True colors of some fossil feathers now in doubt

Geological processes can affect evidence of the original colors of fossil feathers, according to new research by Yale University scientists, who said some previous reconstructions of fossil bird and dinosaur feather colors may now merit revision.

True colors of some fossil feathers now in doubt
Studies indicate the colours of feathers — especially melanin-based colors — can be altered during
fossilization [Credit: Living Fossils]
The discovery reveals how the evidence for the colors of feathers — especially melanin-based colors — can be altered during fossilization, and suggests that past reconstructions of the original colors of feathers in some fossil birds and dinosaurs may be flawed.

“Here we have concrete experimental evidence for how the colors of feathers are affected by pressure and temperature during burial,” said lead researcher Maria E. McNamara, a former Yale postdoctoral researcher now based at the University of Bristol in the United Kingdom. The study was published online in the journal Biology Letters on March 27.

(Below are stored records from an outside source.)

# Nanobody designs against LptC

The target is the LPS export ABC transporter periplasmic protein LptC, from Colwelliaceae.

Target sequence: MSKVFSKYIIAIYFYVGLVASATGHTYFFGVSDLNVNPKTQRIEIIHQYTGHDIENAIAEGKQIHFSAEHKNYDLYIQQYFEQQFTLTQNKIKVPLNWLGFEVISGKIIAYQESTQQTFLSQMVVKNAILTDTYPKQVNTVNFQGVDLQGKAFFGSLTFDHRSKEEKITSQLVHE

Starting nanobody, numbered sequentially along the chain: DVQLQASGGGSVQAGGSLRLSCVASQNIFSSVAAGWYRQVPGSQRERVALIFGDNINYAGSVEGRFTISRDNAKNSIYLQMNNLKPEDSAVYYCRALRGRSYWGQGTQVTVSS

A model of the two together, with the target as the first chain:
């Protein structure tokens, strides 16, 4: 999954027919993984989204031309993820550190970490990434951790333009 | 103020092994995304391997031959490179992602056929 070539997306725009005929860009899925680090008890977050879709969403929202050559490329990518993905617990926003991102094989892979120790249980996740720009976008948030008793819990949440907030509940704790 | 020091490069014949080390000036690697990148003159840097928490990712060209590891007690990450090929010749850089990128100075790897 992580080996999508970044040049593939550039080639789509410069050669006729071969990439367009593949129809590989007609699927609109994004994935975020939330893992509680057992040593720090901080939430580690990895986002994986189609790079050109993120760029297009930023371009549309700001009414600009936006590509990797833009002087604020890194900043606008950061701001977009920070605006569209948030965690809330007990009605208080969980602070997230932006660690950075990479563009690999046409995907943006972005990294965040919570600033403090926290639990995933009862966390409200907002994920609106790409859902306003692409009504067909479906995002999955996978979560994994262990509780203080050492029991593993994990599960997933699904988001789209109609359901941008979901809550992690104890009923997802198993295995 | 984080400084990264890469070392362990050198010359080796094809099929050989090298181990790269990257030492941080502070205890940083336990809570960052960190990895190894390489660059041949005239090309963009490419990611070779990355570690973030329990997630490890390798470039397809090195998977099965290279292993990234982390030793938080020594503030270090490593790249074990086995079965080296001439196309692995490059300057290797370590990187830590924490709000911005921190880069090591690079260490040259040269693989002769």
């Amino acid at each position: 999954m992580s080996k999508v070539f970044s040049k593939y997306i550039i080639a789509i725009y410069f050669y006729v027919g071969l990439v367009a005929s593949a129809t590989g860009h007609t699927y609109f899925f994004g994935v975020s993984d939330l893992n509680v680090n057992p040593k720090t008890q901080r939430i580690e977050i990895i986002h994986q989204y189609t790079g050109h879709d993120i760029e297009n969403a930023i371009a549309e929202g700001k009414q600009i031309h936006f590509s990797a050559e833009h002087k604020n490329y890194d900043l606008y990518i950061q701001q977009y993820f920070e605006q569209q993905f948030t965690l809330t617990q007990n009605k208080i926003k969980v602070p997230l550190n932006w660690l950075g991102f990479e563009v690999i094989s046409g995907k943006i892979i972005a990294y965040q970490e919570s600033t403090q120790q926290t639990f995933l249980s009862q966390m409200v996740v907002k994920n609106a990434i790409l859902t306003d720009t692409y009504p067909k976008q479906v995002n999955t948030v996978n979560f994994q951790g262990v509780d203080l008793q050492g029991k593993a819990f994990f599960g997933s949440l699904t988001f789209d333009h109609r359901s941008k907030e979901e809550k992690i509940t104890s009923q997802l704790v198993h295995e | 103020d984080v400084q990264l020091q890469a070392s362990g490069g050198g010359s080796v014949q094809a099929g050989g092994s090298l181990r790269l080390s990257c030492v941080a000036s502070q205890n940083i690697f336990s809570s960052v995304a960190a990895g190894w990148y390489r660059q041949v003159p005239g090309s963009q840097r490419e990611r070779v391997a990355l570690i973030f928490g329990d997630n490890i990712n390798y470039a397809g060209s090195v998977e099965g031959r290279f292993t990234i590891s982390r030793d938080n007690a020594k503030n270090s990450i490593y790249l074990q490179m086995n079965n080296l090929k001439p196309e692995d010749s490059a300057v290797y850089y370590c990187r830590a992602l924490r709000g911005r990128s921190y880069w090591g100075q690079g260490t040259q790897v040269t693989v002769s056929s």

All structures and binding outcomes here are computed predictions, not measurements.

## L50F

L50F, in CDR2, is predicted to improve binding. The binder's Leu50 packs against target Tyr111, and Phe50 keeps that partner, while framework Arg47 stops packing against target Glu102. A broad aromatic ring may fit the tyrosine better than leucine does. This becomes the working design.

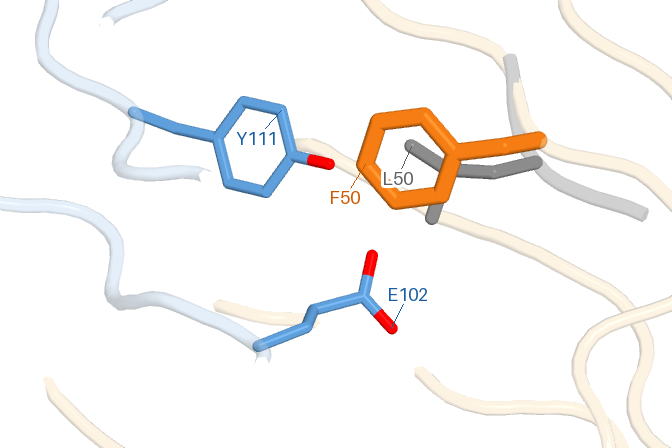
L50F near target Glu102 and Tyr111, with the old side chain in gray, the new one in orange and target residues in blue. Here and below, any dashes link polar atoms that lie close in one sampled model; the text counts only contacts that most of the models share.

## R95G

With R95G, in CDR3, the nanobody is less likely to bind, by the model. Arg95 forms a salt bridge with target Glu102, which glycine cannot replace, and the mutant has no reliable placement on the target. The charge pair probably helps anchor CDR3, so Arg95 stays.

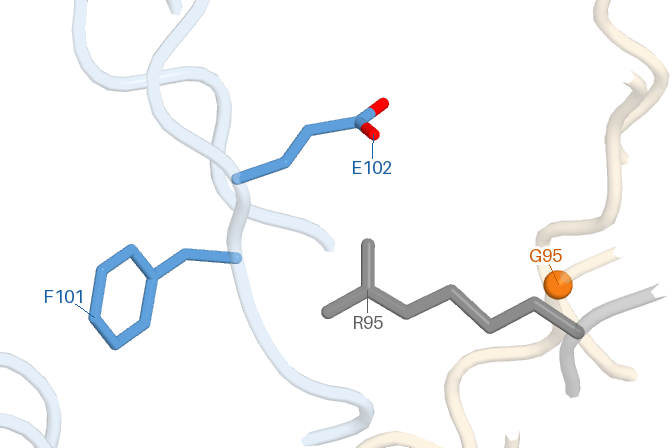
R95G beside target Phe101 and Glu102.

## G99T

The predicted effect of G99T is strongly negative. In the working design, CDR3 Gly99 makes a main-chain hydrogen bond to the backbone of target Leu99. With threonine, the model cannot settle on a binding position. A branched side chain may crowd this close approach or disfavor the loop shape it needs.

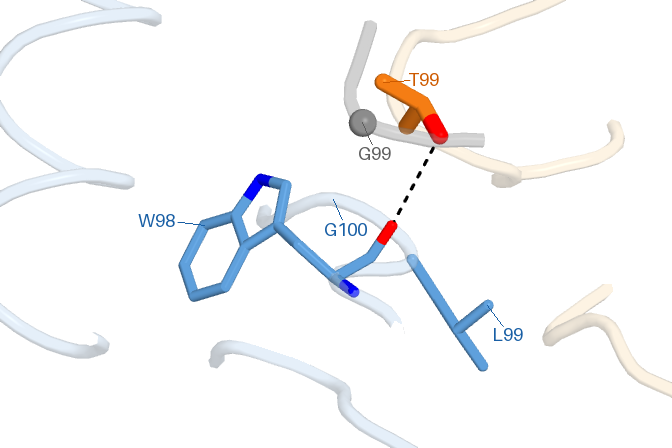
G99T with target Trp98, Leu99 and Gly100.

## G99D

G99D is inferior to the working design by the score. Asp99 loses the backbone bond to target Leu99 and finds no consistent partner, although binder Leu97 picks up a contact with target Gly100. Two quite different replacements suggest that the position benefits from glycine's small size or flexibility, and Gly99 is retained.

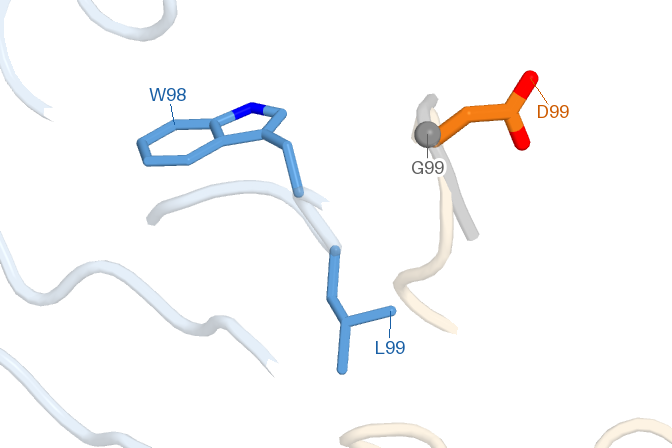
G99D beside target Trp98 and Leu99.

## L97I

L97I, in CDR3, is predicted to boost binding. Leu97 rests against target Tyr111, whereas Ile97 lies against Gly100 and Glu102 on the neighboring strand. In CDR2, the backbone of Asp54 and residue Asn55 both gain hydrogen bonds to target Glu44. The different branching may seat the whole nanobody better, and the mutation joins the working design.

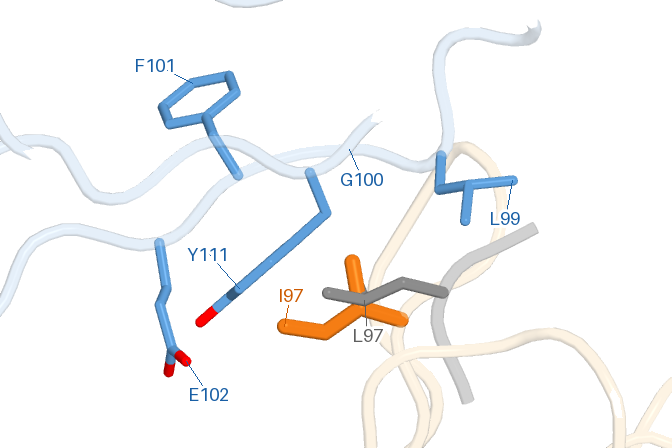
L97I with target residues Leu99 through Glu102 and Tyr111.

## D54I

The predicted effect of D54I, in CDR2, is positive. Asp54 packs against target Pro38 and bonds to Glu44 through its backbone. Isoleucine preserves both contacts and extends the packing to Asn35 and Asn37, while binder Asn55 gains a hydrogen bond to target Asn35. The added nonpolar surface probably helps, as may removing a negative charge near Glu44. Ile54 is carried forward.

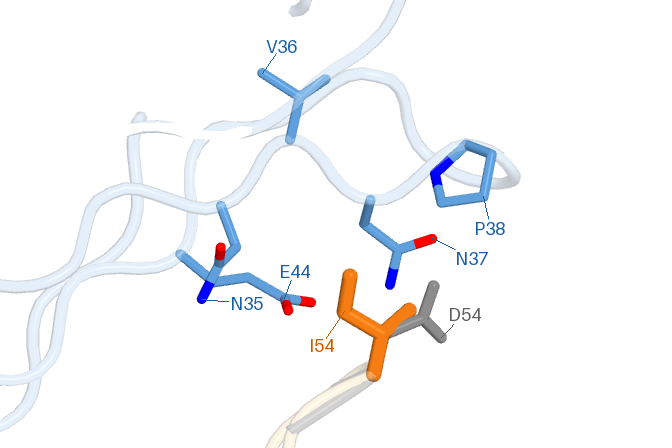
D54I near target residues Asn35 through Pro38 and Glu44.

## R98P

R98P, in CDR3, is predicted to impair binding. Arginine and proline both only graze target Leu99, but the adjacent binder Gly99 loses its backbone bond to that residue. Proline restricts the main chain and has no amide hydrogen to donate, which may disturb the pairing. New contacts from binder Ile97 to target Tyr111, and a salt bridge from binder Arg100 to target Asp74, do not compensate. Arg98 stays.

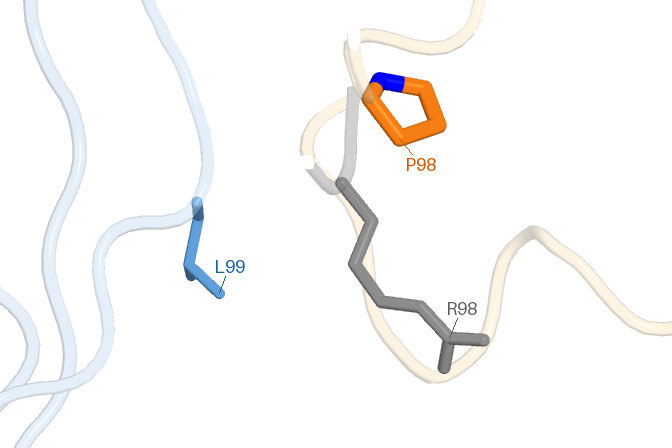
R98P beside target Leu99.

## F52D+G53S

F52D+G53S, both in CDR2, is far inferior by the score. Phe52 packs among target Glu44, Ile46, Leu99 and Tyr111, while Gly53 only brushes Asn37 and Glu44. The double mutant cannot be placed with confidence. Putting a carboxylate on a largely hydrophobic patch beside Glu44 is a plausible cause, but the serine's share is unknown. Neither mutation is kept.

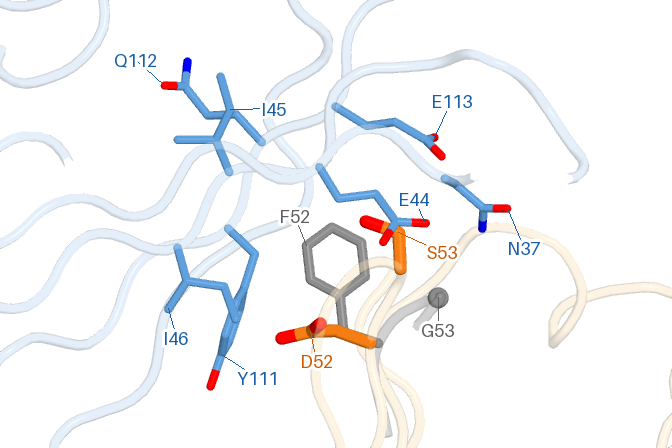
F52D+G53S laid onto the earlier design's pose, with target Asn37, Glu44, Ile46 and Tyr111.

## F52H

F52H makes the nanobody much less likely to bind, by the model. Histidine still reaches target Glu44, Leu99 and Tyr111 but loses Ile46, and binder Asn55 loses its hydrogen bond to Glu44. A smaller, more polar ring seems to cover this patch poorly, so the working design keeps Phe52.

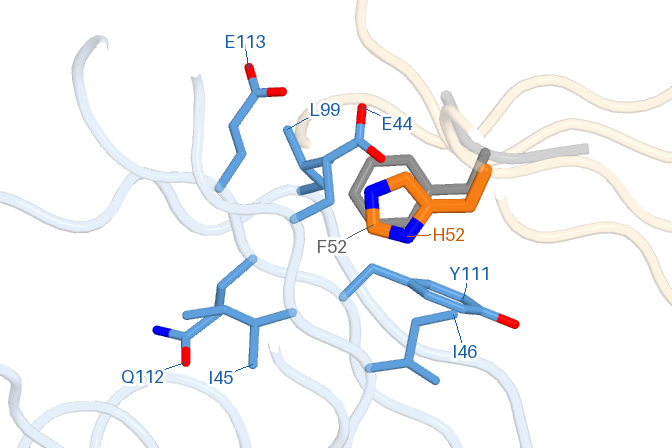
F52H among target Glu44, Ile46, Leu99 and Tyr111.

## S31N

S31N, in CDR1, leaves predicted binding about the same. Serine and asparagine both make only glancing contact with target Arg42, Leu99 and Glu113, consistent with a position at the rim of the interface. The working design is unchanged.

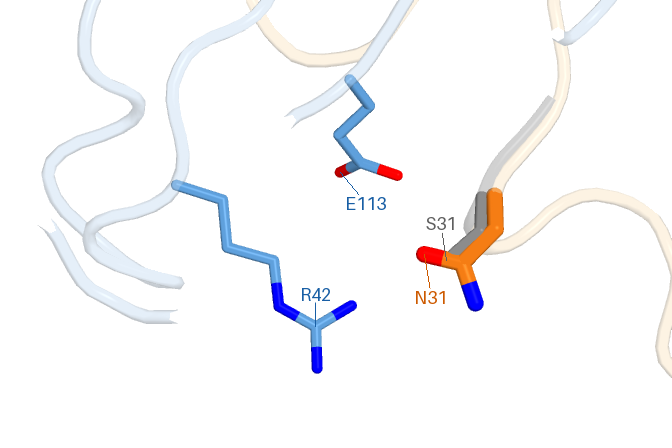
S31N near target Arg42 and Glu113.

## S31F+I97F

Derek E. G. Briggs, the Yale University paleontologist whose lab hosted the research, is a co-author. Briggs also is director of the Yale Peabody Museum of Natural History.

In modern birds, black, brown, and some reddish-brown colors are produced by tiny granules of the pigment melanin. These features — called melanosomes — are preserved in many fossil feathers, and their precise size and shape have been used to reconstruct the original colors of fossil feathers.